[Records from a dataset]
__________

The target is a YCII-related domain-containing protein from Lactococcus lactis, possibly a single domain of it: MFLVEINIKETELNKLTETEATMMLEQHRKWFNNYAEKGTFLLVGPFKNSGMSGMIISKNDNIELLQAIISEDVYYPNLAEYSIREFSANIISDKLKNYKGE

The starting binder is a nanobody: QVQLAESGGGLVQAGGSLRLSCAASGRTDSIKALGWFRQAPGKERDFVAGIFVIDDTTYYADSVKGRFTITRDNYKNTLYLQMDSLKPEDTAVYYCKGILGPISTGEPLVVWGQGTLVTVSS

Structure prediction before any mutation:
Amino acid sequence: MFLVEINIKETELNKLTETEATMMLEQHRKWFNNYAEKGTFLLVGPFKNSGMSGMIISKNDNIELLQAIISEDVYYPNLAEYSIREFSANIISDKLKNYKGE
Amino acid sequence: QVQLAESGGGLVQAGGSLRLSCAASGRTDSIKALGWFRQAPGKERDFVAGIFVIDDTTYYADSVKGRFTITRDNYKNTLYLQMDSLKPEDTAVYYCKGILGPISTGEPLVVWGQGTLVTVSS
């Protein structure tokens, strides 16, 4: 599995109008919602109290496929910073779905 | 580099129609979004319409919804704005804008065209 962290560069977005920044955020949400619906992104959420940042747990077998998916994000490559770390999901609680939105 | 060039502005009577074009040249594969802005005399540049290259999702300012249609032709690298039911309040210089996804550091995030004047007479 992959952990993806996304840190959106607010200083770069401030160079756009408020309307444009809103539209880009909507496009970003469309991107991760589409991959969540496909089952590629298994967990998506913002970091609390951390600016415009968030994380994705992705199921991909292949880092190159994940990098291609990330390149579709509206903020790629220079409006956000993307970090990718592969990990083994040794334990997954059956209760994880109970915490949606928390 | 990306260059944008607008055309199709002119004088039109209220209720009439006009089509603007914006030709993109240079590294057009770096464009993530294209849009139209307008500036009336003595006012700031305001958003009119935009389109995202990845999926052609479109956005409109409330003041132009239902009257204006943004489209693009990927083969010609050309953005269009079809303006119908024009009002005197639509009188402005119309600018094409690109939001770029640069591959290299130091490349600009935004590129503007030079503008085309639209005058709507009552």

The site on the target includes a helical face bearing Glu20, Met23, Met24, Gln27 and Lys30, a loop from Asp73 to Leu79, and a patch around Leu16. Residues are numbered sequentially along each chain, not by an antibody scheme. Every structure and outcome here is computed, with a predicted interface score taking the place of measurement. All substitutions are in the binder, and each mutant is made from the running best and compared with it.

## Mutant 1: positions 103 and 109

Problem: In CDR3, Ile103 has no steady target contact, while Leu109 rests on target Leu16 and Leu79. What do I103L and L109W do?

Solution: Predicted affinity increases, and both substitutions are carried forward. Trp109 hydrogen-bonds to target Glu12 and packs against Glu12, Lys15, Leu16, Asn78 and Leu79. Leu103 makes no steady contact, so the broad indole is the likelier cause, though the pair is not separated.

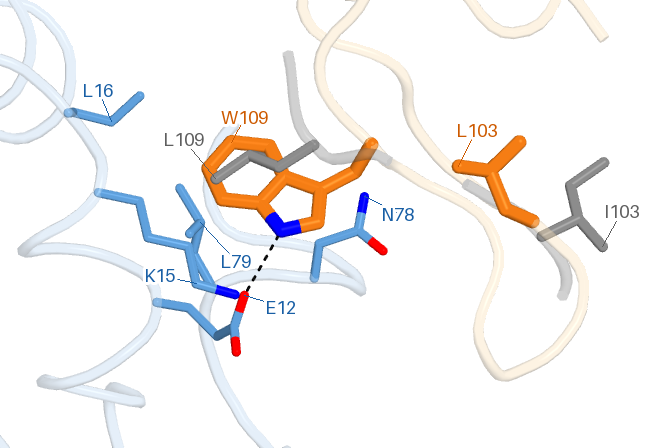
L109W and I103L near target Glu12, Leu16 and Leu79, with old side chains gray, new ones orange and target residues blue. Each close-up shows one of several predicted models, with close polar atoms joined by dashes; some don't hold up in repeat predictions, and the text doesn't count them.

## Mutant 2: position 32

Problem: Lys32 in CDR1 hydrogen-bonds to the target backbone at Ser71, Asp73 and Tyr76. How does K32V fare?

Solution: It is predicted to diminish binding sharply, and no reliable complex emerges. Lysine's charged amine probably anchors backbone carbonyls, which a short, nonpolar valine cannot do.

__________

• _How to complete this task_
Go through the data and gather every line that holds "MFLVEINIKETELNKLTETEATMMLEQHRKWFNNYAEKGTFLLVGPFKNSGMSGMIISKNDNIELLQAIISEDVYYPNLAEYSIREFSANIISDKLKNYKGE".

• _Task response_
The target is a YCII-related domain-containing protein from Lactococcus lactis, possibly a single domain of it: MFLVEINIKETELNKLTETEATMMLEQHRKWFNNYAEKGTFLLVGPFKNSGMSGMIISKNDNIELLQAIISEDVYYPNLAEYSIREFSANIISDKLKNYKGE
Amino acid sequence: MFLVEINIKETELNKLTETEATMMLEQHRKWFNNYAEKGTFLLVGPFKNSGMSGMIISKNDNIELLQAIISEDVYYPNLAEYSIREFSANIISDKLKNYKGE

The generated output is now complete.